Retype the records below exactly as they stand, omitting the pictures.

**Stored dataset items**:
════

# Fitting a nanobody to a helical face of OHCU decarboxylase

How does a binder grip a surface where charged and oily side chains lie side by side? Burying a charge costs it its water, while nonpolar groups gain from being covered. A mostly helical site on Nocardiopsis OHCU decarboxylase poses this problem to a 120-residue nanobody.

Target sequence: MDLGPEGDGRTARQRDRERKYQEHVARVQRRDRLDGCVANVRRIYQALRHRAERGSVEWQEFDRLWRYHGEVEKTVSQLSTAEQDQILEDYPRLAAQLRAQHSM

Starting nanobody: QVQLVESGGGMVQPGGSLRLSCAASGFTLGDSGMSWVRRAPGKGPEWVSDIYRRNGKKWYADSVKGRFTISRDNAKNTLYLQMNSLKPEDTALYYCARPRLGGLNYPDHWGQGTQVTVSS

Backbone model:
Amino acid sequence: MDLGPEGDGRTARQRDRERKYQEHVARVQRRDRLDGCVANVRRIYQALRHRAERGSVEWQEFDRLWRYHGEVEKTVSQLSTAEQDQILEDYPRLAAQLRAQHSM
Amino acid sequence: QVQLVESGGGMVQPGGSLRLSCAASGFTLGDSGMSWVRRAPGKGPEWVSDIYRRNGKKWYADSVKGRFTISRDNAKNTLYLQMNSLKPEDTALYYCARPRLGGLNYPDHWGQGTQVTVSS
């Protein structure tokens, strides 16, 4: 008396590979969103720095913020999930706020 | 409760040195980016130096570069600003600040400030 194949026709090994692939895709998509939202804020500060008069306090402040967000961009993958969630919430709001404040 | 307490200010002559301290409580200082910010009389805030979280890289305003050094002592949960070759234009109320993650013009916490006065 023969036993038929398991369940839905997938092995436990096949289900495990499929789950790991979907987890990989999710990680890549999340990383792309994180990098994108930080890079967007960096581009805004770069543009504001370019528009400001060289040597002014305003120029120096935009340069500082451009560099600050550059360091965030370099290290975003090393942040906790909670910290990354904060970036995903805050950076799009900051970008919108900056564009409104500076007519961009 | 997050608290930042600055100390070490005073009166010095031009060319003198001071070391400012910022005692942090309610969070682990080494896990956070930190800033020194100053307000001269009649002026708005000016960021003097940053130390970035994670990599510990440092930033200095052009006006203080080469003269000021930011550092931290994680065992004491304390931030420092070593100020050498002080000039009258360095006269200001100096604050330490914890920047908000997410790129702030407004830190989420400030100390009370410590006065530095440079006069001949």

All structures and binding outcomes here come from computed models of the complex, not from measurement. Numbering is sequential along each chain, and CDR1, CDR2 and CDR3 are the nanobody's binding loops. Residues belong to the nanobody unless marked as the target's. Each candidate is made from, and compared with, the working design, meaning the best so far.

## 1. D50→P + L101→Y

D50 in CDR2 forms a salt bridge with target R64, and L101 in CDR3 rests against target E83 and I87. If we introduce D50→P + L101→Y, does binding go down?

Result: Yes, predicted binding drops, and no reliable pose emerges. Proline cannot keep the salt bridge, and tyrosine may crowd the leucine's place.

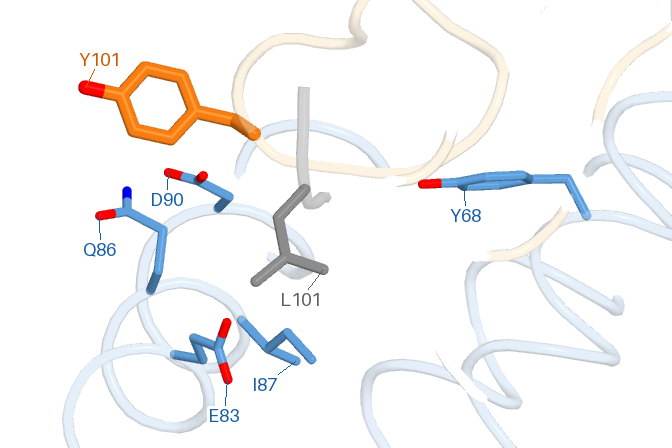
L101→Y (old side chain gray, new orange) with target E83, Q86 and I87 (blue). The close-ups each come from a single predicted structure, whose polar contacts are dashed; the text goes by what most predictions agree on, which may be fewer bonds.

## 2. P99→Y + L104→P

════

**Finished exercise**:
# Fitting a nanobody to a helical face of OHCU decarboxylase

How does a binder grip a surface where charged and oily side chains lie side by side? Burying a charge costs it its water, while nonpolar groups gain from being covered. A mostly helical site on Nocardiopsis OHCU decarboxylase poses this problem to a 120-residue nanobody.

Target sequence: MDLGPEGDGRTARQRDRERKYQEHVARVQRRDRLDGCVANVRRIYQALRHRAERGSVEWQEFDRLWRYHGEVEKTVSQLSTAEQDQILEDYPRLAAQLRAQHSM

Starting nanobody: QVQLVESGGGMVQPGGSLRLSCAASGFTLGDSGMSWVRRAPGKGPEWVSDIYRRNGKKWYADSVKGRFTISRDNAKNTLYLQMNSLKPEDTALYYCARPRLGGLNYPDHWGQGTQVTVSS

Backbone model:
Amino acid sequence: MDLGPEGDGRTARQRDRERKYQEHVARVQRRDRLDGCVANVRRIYQALRHRAERGSVEWQEFDRLWRYHGEVEKTVSQLSTAEQDQILEDYPRLAAQLRAQHSM
Amino acid sequence: QVQLVESGGGMVQPGGSLRLSCAASGFTLGDSGMSWVRRAPGKGPEWVSDIYRRNGKKWYADSVKGRFTISRDNAKNTLYLQMNSLKPEDTALYYCARPRLGGLNYPDHWGQGTQVTVSS
């Protein structure tokens, strides 16, 4: 008396590979969103720095913020999930706020 | 409760040195980016130096570069600003600040400030 194949026709090994692939895709998509939202804020500060008069306090402040967000961009993958969630919430709001404040 | 307490200010002559301290409580200082910010009389805030979280890289305003050094002592949960070759234009109320993650013009916490006065 023969036993038929398991369940839905997938092995436990096949289900495990499929789950790991979907987890990989999710990680890549999340990383792309994180990098994108930080890079967007960096581009805004770069543009504001370019528009400001060289040597002014305003120029120096935009340069500082451009560099600050550059360091965030370099290290975003090393942040906790909670910290990354904060970036995903805050950076799009900051970008919108900056564009409104500076007519961009 | 997050608290930042600055100390070490005073009166010095031009060319003198001071070391400012910022005692942090309610969070682990080494896990956070930190800033020194100053307000001269009649002026708005000016960021003097940053130390970035994670990599510990440092930033200095052009006006203080080469003269000021930011550092931290994680065992004491304390931030420092070593100020050498002080000039009258360095006269200001100096604050330490914890920047908000997410790129702030407004830190989420400030100390009370410590006065530095440079006069001949």

All structures and binding outcomes here come from computed models of the complex, not from measurement. Numbering is sequential along each chain, and CDR1, CDR2 and CDR3 are the nanobody's binding loops. Residues belong to the nanobody unless marked as the target's. Each candidate is made from, and compared with, the working design, meaning the best so far.

## 1. D50→P + L101→Y

D50 in CDR2 forms a salt bridge with target R64, and L101 in CDR3 rests against target E83 and I87. If we introduce D50→P + L101→Y, does binding go down?

Result: Yes, predicted binding drops, and no reliable pose emerges. Proline cannot keep the salt bridge, and tyrosine may crowd the leucine's place.

L101→Y (old side chain gray, new orange) with target E83, Q86 and I87 (blue). The close-ups each come from a single predicted structure, whose polar contacts are dashed; the text goes by what most predictions agree on, which may be fewer bonds.

## 2. P99→Y + L104→P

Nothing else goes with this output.